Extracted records
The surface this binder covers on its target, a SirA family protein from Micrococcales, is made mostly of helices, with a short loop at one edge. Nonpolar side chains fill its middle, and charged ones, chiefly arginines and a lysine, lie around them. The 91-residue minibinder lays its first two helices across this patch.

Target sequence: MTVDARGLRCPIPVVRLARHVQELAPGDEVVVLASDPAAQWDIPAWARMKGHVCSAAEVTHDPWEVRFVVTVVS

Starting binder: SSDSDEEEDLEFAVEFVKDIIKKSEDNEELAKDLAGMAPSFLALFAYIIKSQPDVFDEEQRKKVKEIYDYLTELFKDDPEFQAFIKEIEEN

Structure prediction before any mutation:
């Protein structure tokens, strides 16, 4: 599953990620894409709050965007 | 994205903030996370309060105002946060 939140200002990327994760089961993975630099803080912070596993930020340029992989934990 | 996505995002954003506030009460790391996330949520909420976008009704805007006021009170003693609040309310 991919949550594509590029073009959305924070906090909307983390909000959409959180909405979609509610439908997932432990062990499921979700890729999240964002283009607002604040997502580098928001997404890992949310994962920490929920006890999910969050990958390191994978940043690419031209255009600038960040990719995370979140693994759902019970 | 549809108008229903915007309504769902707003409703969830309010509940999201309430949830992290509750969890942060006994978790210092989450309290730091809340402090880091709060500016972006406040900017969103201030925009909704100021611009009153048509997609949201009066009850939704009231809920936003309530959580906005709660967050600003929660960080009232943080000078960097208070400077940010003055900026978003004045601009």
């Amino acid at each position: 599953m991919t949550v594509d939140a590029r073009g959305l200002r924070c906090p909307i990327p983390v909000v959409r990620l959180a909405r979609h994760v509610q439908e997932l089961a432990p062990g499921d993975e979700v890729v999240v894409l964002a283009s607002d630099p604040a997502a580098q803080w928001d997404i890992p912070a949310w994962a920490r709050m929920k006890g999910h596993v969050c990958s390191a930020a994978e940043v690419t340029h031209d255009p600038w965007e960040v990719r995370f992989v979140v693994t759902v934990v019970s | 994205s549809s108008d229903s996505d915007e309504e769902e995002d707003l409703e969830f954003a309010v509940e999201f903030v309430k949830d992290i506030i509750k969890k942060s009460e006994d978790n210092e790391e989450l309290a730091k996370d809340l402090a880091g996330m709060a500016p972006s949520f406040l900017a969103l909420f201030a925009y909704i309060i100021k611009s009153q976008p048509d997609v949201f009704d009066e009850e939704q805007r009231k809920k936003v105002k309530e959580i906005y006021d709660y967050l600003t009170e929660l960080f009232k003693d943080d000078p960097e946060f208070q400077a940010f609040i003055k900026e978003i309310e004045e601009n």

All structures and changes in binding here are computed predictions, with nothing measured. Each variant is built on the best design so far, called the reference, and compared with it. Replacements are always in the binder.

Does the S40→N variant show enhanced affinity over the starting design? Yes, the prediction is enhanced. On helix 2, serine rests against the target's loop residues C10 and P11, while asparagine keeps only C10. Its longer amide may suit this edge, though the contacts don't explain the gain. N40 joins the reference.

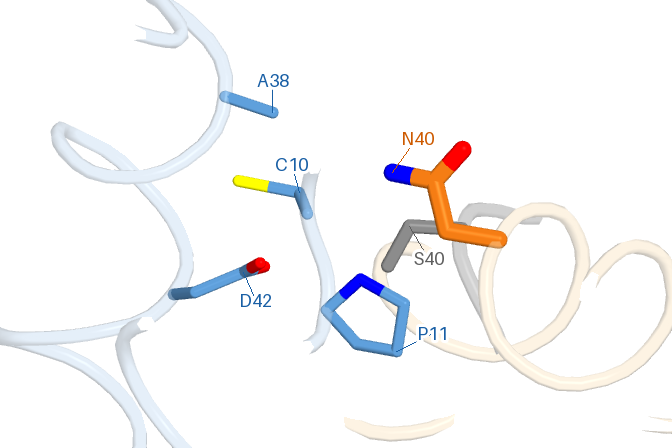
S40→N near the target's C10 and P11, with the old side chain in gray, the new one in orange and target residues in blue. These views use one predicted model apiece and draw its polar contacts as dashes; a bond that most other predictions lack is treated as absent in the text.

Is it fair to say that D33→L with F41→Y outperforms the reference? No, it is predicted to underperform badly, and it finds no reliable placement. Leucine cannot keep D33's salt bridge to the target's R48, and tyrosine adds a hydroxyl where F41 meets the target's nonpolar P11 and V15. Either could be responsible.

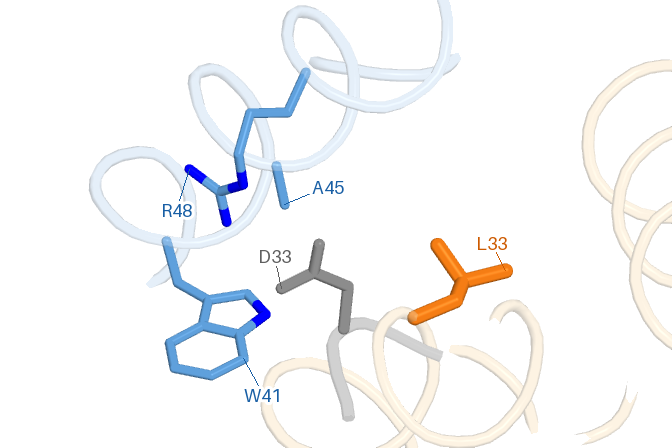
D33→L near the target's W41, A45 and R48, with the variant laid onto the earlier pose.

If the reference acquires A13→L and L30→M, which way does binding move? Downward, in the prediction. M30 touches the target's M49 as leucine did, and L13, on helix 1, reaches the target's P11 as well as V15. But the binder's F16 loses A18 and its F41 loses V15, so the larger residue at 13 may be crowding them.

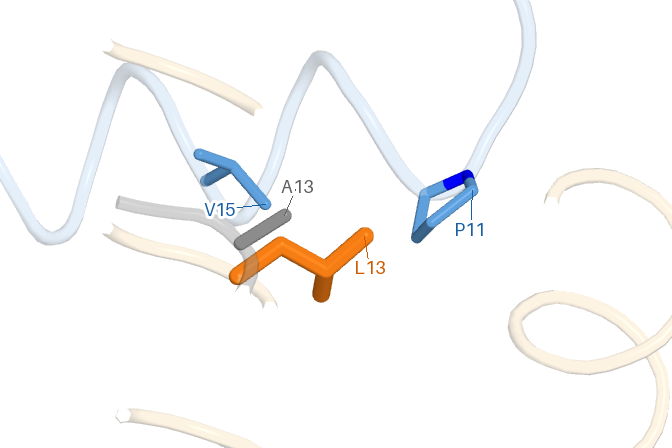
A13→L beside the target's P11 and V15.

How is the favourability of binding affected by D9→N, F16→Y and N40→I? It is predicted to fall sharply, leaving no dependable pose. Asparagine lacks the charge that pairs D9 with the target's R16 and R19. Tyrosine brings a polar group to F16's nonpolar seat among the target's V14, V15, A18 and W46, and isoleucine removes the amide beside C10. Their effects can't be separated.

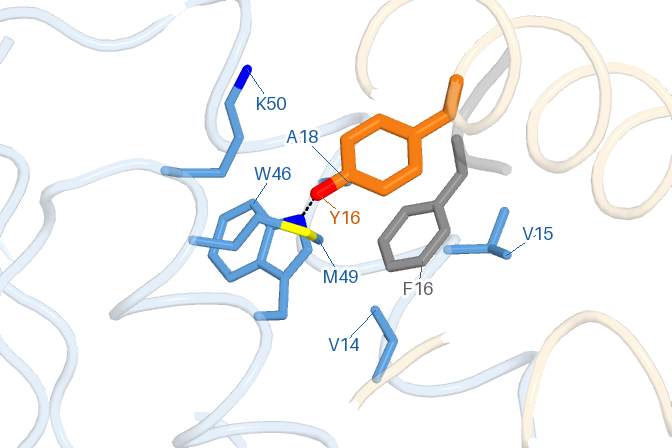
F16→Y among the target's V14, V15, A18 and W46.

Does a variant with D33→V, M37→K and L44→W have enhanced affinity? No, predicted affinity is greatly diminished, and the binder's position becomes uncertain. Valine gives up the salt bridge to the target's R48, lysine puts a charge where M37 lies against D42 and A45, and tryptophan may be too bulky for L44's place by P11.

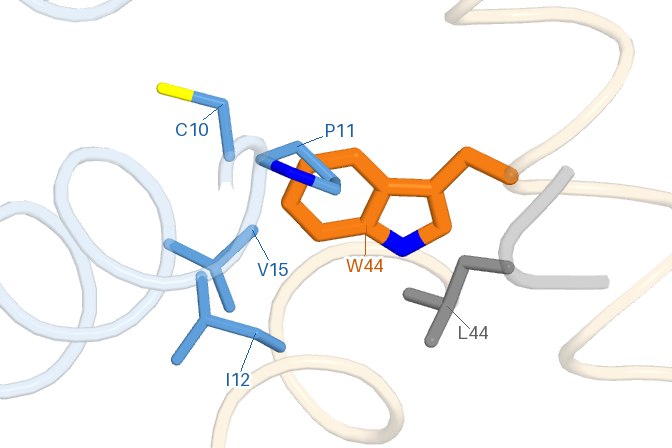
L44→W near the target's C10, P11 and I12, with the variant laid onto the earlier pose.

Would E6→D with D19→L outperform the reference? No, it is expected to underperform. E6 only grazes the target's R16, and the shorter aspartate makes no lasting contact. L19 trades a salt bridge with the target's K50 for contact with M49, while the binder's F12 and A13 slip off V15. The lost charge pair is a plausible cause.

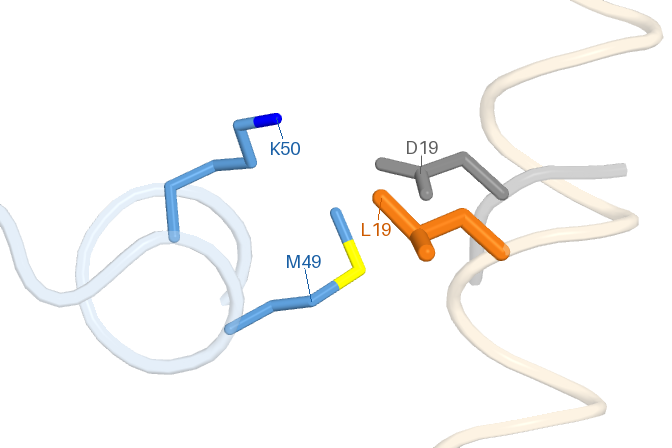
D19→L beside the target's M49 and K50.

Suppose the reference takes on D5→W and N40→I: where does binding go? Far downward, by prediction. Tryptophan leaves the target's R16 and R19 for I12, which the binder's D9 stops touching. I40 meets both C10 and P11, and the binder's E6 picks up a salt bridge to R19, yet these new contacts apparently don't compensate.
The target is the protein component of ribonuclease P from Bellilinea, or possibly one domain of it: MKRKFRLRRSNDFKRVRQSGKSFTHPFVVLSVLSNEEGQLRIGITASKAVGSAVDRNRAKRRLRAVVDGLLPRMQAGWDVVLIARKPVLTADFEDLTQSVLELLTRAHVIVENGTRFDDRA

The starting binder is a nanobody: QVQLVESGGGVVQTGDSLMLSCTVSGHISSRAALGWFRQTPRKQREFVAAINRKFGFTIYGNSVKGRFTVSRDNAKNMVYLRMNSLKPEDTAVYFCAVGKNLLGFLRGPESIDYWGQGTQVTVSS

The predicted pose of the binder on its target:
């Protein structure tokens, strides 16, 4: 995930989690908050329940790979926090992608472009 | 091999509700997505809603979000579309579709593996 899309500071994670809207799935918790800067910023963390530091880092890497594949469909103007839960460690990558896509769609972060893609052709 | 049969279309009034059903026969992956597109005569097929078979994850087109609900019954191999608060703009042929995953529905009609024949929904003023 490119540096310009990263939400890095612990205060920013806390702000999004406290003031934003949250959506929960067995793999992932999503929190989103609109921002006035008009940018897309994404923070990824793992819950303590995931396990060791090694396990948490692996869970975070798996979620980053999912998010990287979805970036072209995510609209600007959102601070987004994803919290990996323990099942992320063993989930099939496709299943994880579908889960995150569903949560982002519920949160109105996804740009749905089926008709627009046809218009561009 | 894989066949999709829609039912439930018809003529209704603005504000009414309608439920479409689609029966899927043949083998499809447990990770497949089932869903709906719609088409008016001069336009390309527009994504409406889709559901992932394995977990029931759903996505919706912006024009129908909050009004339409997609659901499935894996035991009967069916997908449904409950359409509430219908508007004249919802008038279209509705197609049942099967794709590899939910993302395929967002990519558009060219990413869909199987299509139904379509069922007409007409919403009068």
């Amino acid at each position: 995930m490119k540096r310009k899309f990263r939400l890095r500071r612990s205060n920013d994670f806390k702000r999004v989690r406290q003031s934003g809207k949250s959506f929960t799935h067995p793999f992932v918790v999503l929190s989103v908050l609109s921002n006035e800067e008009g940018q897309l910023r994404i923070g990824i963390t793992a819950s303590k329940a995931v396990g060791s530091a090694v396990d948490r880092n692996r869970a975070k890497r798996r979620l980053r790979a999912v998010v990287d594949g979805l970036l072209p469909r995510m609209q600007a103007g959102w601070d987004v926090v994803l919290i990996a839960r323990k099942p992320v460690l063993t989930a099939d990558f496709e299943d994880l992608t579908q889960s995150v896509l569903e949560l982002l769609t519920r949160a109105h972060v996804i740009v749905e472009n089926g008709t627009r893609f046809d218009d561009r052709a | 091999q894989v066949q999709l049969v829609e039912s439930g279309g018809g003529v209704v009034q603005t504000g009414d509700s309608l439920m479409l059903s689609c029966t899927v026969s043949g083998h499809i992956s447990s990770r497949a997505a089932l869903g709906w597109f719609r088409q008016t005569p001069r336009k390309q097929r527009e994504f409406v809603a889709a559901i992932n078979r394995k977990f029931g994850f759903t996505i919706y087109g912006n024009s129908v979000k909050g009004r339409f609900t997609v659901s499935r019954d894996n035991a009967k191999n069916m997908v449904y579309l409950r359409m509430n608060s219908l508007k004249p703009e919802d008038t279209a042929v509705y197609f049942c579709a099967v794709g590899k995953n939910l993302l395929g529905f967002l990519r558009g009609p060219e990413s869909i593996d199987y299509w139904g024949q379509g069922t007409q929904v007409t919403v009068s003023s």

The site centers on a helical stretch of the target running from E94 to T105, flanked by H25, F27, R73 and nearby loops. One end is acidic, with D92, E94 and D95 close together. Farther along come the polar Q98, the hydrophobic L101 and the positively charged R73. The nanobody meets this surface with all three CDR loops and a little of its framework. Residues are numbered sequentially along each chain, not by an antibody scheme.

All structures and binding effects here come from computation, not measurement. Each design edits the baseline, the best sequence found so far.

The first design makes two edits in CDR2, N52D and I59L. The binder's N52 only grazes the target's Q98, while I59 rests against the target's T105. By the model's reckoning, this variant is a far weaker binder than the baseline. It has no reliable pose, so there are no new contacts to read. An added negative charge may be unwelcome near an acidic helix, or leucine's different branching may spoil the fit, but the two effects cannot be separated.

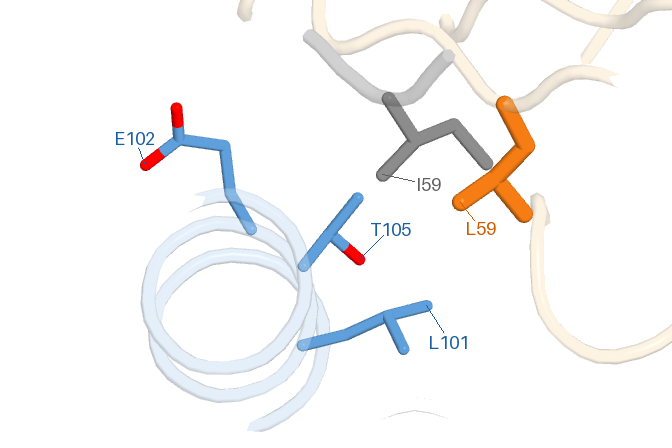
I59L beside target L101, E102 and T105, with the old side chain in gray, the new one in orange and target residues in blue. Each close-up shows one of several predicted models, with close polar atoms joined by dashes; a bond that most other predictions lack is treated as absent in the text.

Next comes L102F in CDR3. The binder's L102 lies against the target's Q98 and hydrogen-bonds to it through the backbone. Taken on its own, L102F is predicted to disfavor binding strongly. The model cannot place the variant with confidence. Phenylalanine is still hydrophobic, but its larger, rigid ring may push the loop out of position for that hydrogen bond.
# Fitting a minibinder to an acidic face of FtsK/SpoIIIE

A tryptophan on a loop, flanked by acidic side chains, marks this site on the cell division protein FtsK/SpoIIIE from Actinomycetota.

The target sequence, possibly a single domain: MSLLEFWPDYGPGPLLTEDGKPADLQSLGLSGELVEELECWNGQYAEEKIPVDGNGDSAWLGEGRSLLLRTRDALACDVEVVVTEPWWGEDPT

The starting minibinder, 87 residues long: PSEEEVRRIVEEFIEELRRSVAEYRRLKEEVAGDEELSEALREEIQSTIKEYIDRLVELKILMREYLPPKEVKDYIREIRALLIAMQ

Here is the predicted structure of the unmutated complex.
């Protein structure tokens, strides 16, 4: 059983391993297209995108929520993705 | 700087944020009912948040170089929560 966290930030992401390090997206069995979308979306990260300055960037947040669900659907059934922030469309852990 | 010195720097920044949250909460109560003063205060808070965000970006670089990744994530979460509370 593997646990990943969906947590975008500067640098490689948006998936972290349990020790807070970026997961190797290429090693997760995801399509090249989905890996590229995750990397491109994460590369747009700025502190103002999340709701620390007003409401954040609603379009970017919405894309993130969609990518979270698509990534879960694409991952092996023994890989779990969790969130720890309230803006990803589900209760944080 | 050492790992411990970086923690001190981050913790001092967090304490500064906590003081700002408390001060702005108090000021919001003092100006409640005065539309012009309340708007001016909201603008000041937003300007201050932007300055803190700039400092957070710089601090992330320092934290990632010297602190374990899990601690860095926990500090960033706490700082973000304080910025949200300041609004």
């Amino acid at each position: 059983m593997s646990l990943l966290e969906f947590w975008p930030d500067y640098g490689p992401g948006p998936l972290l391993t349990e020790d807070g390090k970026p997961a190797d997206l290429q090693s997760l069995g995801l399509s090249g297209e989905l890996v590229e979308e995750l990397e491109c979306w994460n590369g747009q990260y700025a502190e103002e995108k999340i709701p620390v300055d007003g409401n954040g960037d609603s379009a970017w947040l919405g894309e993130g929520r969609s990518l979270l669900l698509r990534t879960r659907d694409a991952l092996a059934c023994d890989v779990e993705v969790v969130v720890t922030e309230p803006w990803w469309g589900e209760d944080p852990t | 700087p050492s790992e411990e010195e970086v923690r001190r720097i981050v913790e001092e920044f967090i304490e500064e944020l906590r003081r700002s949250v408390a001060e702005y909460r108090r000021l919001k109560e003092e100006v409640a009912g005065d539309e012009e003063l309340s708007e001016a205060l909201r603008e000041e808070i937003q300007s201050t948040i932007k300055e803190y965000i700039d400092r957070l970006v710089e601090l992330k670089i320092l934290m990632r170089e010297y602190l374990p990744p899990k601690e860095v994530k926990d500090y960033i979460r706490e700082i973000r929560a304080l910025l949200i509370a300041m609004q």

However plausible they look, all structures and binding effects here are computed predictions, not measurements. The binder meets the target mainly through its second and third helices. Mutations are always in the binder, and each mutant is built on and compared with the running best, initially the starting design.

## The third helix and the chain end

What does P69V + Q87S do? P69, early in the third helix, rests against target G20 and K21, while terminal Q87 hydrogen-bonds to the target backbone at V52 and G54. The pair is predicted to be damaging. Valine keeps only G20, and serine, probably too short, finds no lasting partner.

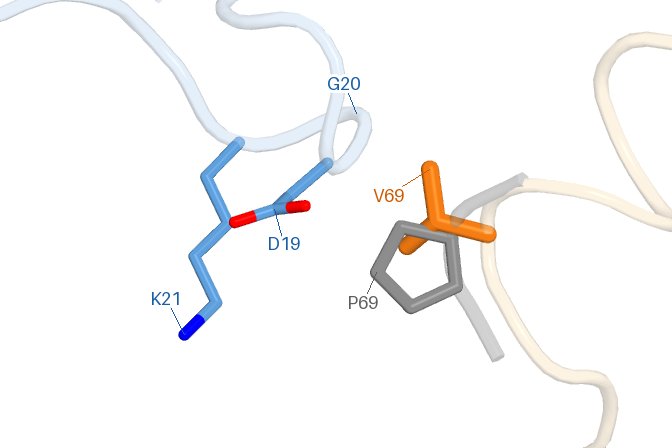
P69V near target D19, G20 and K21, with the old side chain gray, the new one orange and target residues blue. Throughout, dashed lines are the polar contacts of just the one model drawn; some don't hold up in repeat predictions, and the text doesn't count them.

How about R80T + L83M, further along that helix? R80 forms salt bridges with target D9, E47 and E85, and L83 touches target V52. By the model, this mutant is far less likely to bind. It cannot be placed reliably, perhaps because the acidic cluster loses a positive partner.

### Directions for this task
Copy out the lines above with "mutant" in them.

### Solution
However plausible they look, all structures and binding effects here are computed predictions, not measurements. The binder meets the target mainly through its second and third helices. Mutations are always in the binder, and each mutant is built on and compared with the running best, initially the starting design.
How about R80T + L83M, further along that helix? R80 forms salt bridges with target D9, E47 and E85, and L83 touches target V52. By the model, this mutant is far less likely to bind. It cannot be placed reliably, perhaps because the acidic cluster loses a positive partner.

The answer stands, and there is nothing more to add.